▶ [Collected data entries]:
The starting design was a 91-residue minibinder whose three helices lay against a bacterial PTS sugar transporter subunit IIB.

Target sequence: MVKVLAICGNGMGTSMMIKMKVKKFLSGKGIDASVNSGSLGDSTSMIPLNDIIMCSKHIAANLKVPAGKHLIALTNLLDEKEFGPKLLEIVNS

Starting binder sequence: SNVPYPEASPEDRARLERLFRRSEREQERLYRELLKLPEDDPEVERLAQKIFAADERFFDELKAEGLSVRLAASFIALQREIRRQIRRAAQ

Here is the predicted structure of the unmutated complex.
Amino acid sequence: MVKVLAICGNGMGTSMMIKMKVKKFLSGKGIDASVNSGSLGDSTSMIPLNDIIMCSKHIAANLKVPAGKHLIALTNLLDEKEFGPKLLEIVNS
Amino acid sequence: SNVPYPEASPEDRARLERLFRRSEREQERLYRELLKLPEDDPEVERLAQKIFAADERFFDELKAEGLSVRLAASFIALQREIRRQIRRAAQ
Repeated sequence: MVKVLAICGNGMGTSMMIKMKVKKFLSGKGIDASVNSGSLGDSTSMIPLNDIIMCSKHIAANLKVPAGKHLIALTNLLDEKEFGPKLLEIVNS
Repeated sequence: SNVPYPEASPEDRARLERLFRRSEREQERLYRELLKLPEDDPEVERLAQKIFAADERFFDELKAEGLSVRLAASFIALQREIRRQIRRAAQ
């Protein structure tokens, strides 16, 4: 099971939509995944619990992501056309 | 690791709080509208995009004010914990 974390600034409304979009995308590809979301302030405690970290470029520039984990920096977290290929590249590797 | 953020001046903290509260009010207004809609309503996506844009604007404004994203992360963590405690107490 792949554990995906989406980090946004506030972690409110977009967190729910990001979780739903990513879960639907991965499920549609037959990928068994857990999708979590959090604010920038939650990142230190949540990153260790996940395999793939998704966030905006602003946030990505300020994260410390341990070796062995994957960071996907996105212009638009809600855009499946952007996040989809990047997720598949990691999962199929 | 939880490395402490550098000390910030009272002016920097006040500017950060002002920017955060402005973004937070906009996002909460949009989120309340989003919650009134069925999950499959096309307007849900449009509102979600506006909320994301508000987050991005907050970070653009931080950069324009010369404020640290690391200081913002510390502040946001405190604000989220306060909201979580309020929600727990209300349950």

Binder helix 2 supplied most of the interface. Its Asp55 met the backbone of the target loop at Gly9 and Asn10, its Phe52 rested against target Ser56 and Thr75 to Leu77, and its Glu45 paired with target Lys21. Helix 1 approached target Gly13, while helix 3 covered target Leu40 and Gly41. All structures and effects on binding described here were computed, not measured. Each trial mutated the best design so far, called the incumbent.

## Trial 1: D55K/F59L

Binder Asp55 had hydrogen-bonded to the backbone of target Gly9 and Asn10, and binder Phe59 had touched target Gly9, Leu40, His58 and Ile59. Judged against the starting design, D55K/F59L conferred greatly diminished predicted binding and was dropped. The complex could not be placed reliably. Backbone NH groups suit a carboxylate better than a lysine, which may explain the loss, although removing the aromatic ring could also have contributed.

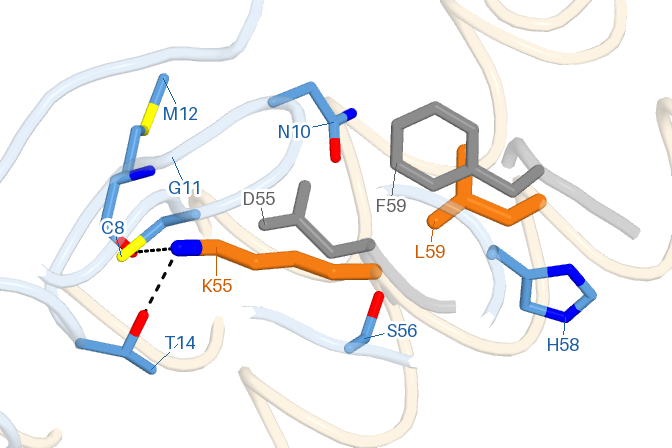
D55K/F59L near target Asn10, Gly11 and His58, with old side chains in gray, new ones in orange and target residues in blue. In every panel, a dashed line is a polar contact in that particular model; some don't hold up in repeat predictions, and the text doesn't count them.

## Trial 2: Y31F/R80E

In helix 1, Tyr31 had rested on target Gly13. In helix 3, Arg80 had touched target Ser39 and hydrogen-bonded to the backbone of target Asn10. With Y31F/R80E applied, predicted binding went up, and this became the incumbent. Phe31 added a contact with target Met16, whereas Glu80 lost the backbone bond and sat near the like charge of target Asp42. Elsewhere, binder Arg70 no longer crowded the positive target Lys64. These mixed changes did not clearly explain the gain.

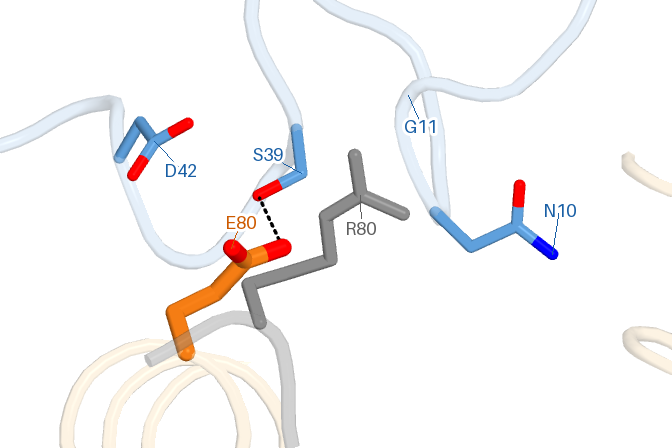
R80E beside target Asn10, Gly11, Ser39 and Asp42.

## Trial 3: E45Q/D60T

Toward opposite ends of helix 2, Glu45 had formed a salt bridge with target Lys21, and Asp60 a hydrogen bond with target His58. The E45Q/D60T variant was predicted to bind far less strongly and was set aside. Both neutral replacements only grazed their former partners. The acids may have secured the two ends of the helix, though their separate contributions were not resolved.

▶ [DESCRIPTION OF THE TASK]: Every line of the entries above that includes "predicted" should be copied.

▶ [EXERCISE OUTPUT]:
Here is the predicted structure of the unmutated complex.
Binder Asp55 had hydrogen-bonded to the backbone of target Gly9 and Asn10, and binder Phe59 had touched target Gly9, Leu40, His58 and Ile59. Judged against the starting design, D55K/F59L conferred greatly diminished predicted binding and was dropped. The complex could not be placed reliably. Backbone NH groups suit a carboxylate better than a lysine, which may explain the loss, although removing the aromatic ring could also have contributed.
In helix 1, Tyr31 had rested on target Gly13. In helix 3, Arg80 had touched target Ser39 and hydrogen-bonded to the backbone of target Asn10. With Y31F/R80E applied, predicted binding went up, and this became the incumbent. Phe31 added a contact with target Met16, whereas Glu80 lost the backbone bond and sat near the like charge of target Asp42. Elsewhere, binder Arg70 no longer crowded the positive target Lys64. These mixed changes did not clearly explain the gain.
Toward opposite ends of helix 2, Glu45 had formed a salt bridge with target Lys21, and Asp60 a hydrogen bond with target His58. The E45Q/D60T variant was predicted to bind far less strongly and was set aside. Both neutral replacements only grazed their former partners. The acids may have secured the two ends of the helix, though their separate contributions were not resolved.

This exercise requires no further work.